As the story goes, “Speed Kills.” I’ve lost my taste for stress. I’ve become a softer, more gentle person. Sometimes I miss the razor’s edge, but the benefits of slowing down and accepting my place in the universe more than balance the loss.

relax_nothing-is-under-control

 

When Emma was ill, I recognized that my ability to bend reality to my desires was an illusion. I took some solace in not being responsible for everyone’s happiness, I never believed I was a God, but when I could not repair the person I cared most about I suddenly felt as if I could repair nothing. For a while I could not, but that was just the depression talking.

Accepting that we have no real control is not easy. We think we make decisions, but in reality our best laid plans are as effective as a pinball choosing its own course. The difference is that a pinball does not regret its path. It bounces from bumper to bumper without a care. We beat ourselves up, knowing that if we had not stopped for coffee we would have not been on the road when the dog ran across in front of us. The point is, we didn’t know the dog existed when we stopped for coffee, we were happy that we were running early and could still get to work on time.

We do the best we can with the information we have, with the person that we happen to be, at the point in time we make the decision. I recently listened to an audiobook, “Unknown Pleasures: Inside Joy Division,” written and read by Peter Hook, the bass player for Joy Division. If you’re unfamiliar with the story, Joy Division was a rock band from Manchester England. Ian Curtis, the lead singer, was a brilliant artist, who happened to have epilepsy along with the other pressures of being a brilliant artist. On the eve of their American tour, Ian committed suicide. There are many reasons Ian may have had to commit suicide, but the fact is he did it on his own. It really can not be blamed on any other person, but there are several people who feel guilty about it. You can hear in Peter’s voice the questions that are still rolling around in his mind, several times he says “We should have done this differently.” But he was not the fifty eight year old man he is now when those decisions were being made. He was a twenty four year old kid on the brink of rock stardom. In one well reasoned passage, he ponders how touring America would have affected Ian, concluding that they were all doing what they were supposed to be doing as talented performers in the creative experience. They weren’t doctors or psychologists, they were band mates holding each other together.

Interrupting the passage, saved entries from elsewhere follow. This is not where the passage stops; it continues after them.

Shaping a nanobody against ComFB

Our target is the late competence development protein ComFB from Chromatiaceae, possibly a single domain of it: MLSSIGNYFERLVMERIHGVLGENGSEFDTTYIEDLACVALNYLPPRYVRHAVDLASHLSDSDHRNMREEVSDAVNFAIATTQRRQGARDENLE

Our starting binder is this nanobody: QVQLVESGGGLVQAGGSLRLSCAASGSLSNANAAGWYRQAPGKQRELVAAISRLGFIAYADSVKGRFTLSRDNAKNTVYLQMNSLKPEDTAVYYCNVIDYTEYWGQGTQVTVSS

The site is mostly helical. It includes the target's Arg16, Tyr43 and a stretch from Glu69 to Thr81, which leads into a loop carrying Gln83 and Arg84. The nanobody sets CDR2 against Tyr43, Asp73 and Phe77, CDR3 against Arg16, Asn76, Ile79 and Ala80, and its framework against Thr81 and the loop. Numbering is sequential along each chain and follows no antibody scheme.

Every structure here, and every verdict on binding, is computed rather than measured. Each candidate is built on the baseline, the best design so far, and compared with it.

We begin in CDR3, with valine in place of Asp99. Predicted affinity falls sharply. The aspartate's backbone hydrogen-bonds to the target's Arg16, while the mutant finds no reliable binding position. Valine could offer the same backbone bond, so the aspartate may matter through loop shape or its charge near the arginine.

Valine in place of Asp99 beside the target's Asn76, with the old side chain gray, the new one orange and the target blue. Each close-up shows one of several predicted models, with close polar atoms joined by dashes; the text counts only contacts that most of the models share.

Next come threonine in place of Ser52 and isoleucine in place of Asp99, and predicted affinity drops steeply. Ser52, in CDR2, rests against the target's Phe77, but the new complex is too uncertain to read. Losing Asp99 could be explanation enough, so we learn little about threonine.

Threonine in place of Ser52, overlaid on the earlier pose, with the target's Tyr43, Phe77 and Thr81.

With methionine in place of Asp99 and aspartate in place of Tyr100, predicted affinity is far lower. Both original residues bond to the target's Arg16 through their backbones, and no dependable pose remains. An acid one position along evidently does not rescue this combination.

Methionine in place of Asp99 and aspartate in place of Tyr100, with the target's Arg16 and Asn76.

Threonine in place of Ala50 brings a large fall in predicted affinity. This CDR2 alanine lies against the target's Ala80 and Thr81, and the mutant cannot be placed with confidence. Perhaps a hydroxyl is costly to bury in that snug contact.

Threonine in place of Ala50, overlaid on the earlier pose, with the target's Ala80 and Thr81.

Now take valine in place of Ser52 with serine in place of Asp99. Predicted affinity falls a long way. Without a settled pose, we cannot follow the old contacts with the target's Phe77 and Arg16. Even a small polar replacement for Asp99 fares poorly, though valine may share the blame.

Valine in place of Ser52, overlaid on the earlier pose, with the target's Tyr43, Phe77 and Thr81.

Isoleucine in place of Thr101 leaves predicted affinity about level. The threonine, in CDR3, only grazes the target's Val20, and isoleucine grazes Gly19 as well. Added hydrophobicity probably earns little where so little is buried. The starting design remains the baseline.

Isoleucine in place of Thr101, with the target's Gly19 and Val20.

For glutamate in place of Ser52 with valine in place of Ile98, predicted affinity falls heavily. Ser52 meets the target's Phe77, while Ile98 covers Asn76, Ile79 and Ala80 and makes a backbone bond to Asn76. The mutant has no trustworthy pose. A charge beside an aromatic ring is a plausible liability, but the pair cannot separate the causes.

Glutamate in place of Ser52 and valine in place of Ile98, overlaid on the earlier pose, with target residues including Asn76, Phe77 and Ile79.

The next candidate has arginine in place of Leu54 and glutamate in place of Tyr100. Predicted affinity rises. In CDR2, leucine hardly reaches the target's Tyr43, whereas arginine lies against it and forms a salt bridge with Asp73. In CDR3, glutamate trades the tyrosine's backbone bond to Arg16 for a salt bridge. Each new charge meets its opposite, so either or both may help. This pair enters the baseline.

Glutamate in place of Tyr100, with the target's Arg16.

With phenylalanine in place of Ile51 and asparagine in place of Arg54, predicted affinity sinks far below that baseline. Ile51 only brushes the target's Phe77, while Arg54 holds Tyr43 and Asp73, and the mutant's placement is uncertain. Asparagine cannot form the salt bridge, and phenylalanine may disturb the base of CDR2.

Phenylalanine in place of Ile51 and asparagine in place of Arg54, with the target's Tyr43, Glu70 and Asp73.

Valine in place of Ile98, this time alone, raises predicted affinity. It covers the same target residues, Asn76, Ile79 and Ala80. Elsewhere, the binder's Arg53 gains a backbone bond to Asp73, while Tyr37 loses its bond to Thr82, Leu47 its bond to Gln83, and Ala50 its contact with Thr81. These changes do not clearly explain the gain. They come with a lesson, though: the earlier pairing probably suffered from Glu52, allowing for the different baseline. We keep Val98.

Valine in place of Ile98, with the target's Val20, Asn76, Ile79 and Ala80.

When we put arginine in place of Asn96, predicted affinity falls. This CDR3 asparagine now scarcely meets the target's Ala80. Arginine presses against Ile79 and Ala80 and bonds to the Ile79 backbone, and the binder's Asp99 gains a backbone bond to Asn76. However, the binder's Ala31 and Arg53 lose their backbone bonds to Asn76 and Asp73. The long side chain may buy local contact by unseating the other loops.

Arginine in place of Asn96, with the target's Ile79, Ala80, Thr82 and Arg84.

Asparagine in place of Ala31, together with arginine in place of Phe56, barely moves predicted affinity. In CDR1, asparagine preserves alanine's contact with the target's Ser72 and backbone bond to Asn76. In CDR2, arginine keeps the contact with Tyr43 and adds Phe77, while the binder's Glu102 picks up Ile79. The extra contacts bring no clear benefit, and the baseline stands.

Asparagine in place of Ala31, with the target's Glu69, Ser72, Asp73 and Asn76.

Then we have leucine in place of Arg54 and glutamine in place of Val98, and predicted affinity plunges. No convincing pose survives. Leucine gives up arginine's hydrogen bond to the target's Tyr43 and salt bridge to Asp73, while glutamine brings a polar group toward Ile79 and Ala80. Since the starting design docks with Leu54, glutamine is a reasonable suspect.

There is a line in the song “Held In The Arms Of Your Words” by the band Tired Pony, “every mistake that we’ve made is at peace cause it lead us both here” which describes how I have come to look at the past. Should I have married my first wife? If I hadn’t, three beautiful human beings would not have been born, if I wouldn’t have followed her back to the Pennsylvania where she dumped me with nothing, I wouldn’t have been in Bloomsburg where my second wife happened to be spending the summer, and followed her back to Philadelphia, and my youngest child would never have been born. Not being in Philadelphia I would have never met Emma, and that journey led me to where I am now. None of that would have happened if I had said “No, I’m staying in California” to my first wife. All the wonderful and horrible experiences would be replaced by other wonderful and horrible experiences.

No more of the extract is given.